Même s’il focalise son attention sur l’humain, l’auteur tenait à lever le voile sur certaines réalités du monde arabe dont on parle peu. « Il ne faut jamais oublier que de grandes puissances se servent de la Syrie comme un territoire pour régler leurs propres conflits. Ce serait illusoire de penser que les gens de l’E.I. sont simplement des illuminés; ils sont financés par d’autres. Il y a énormément de jeux de coulisse. Mais je pense aussi que devant de telles atrocités, certaines personnes peuvent se lever et faire la différence. Le combat d’un seul homme n’est pas vain. »

Brillant amalgame d’intrigue policière, de conflit géopolitique, de quête existentielle et de réflexion philosophique, Quand j’étais Théodore Seaborn illustre à quel point de petits gestes peuvent changer le cours de nos vies. « Je voulais lancer l’idée qu’on est la somme de nos choix, qu’il n’existe pas de rencontres banales et que nos trajectoires sont influencées par un million de petits événements. Théodore réalise à quel point le caractère futile de certaines choses a influencé son chemin. J’aime qu’il y ait ces couches de réflexions additionnelles, des surplus de sens. »
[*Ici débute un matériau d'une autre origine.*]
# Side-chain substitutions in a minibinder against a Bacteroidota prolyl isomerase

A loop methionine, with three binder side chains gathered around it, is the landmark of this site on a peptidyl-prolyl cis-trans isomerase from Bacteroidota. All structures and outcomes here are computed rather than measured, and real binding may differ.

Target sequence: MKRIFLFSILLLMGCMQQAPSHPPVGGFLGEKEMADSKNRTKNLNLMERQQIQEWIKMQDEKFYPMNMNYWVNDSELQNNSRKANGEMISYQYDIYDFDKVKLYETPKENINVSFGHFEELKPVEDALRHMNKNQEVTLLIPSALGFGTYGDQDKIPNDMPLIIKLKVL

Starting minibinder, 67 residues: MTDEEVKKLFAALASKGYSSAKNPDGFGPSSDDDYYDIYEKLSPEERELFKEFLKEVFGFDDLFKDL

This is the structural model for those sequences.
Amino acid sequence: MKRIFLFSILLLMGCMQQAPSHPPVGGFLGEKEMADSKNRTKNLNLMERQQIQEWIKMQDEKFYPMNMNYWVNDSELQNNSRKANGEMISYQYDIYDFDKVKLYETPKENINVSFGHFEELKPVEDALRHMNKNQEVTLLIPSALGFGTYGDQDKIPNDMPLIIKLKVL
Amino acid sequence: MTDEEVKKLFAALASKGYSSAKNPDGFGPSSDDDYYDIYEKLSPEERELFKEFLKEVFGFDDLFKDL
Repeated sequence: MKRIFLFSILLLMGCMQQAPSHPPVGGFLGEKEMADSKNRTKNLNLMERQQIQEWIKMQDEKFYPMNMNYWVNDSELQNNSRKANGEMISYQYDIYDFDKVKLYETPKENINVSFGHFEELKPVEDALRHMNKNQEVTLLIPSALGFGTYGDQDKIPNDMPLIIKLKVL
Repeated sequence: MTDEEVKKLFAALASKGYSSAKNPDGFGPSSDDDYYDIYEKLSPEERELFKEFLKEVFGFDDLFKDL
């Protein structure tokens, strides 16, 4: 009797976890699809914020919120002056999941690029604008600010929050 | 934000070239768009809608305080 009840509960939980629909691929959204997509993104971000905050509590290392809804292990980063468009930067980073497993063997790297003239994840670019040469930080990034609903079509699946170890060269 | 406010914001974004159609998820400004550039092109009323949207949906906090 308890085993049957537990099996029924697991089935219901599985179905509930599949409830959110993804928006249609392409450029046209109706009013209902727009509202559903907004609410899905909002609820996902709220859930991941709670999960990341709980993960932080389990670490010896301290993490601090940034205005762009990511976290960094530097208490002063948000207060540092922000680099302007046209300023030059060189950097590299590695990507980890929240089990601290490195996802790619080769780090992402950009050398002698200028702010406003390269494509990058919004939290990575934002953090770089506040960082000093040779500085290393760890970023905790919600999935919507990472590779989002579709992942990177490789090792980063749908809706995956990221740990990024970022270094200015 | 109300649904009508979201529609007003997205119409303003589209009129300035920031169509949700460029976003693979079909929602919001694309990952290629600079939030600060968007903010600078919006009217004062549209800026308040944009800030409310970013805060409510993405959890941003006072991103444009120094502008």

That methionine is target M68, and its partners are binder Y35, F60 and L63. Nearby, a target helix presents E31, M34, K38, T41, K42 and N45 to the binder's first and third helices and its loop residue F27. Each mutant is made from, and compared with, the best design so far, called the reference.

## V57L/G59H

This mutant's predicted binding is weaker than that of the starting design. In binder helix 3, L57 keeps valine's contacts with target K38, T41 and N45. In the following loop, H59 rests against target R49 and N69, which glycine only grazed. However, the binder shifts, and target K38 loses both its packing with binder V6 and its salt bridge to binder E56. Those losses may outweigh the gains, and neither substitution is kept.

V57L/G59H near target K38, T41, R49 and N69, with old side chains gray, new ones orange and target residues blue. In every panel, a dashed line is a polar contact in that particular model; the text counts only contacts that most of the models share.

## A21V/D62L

Si Martin Michaud a lui-même cherché la place qu’il rêvait d’occuper pendant une bonne partie de sa propre existence, on peut dire qu’il est sur son « X » en tant qu’écrivain. Après six romans multiprimés, dont le prix Ténébris 2015 du livre policier québécois le plus vendu pour Violence à l’origine, l’auteur montréalais publie un septième roman en cinq ans et demi. Et son dernier-né littéraire confirme une évidence : les lecteurs auraient été privés d’un grand auteur s’il n’avait pas su faire comme Théodore Seaborn : se réinventer.